▶ [Description of the task]
Where a line in the entries below contains the word "seems", count it. Return the total alone.

════

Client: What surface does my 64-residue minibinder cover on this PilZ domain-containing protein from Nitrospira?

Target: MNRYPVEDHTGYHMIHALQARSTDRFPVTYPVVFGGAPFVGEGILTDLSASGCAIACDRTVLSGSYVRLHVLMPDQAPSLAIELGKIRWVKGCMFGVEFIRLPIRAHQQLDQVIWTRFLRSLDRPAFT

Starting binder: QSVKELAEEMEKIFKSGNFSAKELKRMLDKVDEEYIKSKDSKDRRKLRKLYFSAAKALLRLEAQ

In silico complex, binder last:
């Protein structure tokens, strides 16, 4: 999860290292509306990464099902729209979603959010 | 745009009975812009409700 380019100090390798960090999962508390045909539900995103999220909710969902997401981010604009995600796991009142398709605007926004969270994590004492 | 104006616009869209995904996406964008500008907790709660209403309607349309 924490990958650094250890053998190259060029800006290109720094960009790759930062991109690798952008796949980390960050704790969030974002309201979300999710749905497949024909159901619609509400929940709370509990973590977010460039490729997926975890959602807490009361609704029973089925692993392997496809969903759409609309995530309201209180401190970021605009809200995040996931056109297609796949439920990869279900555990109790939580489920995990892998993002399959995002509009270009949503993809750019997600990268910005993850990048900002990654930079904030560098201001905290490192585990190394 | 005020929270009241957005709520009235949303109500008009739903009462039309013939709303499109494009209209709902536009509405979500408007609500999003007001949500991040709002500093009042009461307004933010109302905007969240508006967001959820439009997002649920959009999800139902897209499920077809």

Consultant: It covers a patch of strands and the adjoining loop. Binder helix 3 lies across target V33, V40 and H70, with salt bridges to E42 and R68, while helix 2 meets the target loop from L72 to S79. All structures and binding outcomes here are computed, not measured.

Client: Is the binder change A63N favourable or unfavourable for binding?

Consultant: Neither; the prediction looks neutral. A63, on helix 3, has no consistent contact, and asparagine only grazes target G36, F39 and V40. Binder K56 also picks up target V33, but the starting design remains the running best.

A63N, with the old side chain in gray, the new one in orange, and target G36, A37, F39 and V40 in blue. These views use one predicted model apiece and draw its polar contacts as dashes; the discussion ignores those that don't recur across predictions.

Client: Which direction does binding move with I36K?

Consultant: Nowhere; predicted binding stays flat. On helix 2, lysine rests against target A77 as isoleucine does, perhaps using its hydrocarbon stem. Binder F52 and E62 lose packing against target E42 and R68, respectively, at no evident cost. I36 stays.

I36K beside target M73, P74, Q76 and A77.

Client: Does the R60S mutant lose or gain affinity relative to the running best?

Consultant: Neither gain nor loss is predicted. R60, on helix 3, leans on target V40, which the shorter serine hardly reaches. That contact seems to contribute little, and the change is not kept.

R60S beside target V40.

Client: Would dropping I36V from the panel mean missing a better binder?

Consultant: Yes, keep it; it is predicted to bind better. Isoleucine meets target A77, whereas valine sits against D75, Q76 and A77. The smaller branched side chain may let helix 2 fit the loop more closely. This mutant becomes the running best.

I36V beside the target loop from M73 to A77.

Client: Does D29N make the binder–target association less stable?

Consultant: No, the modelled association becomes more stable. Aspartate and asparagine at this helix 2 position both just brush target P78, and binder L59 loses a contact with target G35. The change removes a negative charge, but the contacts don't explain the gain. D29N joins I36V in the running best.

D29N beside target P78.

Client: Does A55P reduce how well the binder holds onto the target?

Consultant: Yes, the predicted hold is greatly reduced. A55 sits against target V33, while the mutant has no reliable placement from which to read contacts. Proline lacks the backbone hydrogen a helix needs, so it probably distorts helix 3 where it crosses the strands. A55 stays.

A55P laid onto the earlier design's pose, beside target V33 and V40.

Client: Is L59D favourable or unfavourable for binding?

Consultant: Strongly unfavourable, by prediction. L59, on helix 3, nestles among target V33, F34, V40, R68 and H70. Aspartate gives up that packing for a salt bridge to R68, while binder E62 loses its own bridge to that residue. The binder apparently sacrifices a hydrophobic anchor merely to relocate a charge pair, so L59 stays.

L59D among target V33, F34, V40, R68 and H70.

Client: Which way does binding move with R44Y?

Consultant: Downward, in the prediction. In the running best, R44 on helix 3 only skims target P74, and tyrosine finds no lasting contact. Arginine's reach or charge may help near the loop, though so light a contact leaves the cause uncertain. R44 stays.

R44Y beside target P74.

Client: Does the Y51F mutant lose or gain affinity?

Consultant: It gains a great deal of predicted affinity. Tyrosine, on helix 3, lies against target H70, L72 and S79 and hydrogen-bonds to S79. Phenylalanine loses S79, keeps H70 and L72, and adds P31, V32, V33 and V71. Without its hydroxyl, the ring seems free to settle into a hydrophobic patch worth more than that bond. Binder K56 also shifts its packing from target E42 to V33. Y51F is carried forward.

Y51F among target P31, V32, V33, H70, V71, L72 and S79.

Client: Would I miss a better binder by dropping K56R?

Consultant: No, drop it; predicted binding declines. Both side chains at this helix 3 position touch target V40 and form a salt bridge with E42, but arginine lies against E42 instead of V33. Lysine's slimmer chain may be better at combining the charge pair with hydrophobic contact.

════

▶ [Output]
2